* Task
Please find all lines in the data that hold the string "pose" and copy them.

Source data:
-- Opening Marker --

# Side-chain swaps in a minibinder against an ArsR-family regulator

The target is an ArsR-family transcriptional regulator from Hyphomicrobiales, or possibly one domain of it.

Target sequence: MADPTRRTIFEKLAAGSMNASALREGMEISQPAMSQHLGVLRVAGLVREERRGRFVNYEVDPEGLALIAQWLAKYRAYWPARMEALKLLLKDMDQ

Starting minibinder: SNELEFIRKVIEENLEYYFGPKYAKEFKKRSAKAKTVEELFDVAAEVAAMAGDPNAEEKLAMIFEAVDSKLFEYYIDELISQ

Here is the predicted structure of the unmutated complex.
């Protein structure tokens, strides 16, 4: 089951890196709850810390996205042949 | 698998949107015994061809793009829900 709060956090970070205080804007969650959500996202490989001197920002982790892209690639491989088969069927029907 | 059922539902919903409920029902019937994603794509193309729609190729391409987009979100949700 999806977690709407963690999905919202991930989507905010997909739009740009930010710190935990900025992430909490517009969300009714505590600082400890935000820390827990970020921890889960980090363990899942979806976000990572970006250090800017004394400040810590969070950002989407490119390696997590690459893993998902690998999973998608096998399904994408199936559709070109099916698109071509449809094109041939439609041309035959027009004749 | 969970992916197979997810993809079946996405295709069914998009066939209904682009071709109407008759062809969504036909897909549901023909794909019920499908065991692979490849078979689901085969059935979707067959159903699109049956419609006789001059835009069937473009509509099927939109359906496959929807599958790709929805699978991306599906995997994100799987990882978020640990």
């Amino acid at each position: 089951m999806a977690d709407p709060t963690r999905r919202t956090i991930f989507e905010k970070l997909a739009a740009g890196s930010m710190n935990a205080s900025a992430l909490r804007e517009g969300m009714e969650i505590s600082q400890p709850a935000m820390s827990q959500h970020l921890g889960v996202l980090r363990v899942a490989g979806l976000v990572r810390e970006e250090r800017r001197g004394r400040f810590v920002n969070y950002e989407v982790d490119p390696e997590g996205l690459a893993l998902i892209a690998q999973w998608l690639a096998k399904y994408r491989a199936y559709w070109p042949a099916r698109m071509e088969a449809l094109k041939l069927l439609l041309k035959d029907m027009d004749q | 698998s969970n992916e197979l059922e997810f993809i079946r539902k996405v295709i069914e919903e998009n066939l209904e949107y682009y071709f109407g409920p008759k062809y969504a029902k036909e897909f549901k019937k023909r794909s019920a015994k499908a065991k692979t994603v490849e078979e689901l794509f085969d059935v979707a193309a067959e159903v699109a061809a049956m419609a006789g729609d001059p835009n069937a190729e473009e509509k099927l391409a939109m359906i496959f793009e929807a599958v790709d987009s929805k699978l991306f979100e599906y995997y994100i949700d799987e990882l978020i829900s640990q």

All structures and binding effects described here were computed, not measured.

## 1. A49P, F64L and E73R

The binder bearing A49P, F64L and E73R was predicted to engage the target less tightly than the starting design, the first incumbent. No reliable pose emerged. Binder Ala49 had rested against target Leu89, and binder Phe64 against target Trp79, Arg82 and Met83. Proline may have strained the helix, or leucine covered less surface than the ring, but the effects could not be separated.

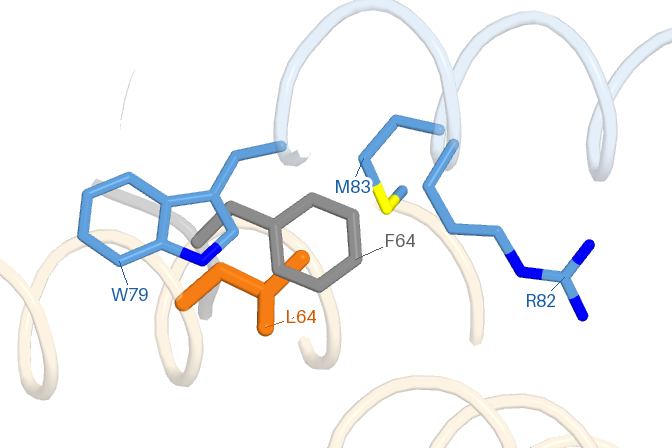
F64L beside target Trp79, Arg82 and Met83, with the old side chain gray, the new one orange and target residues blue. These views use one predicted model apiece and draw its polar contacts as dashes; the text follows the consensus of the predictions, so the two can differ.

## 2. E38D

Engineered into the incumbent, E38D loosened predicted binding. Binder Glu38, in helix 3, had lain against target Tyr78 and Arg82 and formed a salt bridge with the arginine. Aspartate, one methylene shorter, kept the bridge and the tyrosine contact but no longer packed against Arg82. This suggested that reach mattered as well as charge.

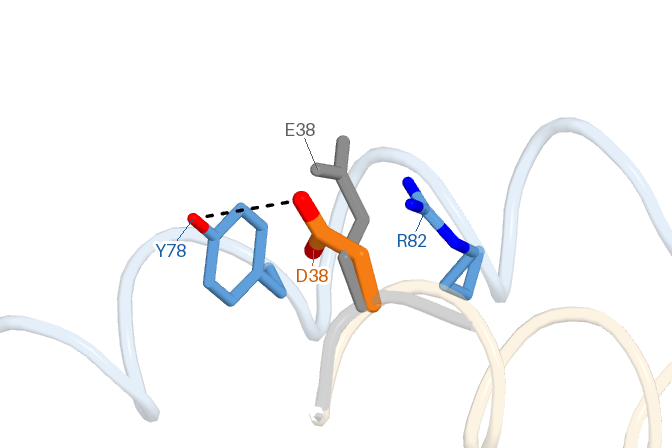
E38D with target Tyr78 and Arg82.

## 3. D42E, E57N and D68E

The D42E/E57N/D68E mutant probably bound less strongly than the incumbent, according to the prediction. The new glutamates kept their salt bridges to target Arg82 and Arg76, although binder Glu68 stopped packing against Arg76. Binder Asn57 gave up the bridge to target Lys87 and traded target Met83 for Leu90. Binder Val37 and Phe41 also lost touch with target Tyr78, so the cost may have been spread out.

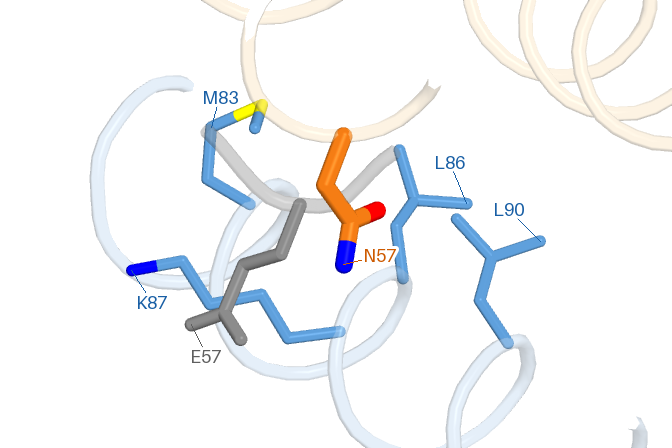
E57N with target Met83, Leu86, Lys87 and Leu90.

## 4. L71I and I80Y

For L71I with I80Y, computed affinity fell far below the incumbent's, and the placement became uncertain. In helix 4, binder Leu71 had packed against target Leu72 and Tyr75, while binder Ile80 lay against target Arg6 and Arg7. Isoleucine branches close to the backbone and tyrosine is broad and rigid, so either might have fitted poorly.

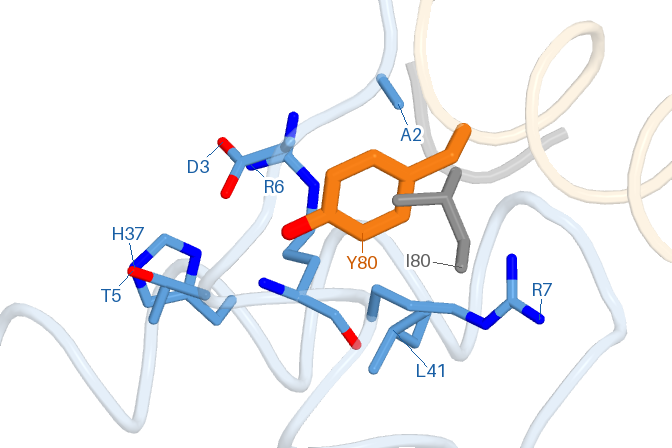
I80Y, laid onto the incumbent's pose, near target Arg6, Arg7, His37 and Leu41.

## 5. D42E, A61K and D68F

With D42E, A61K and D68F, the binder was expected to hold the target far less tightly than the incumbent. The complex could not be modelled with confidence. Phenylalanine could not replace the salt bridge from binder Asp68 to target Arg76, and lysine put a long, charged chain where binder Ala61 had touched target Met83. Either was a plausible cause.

-- Closing Marker --

* Task answer
The binder bearing A49P, F64L and E73R was predicted to engage the target less tightly than the starting design, the first incumbent. No reliable pose emerged. Binder Ala49 had rested against target Leu89, and binder Phe64 against target Trp79, Arg82 and Met83. Proline may have strained the helix, or leucine covered less surface than the ring, but the effects could not be separated.
I80Y, laid onto the incumbent's pose, near target Arg6, Arg7, His37 and Leu41.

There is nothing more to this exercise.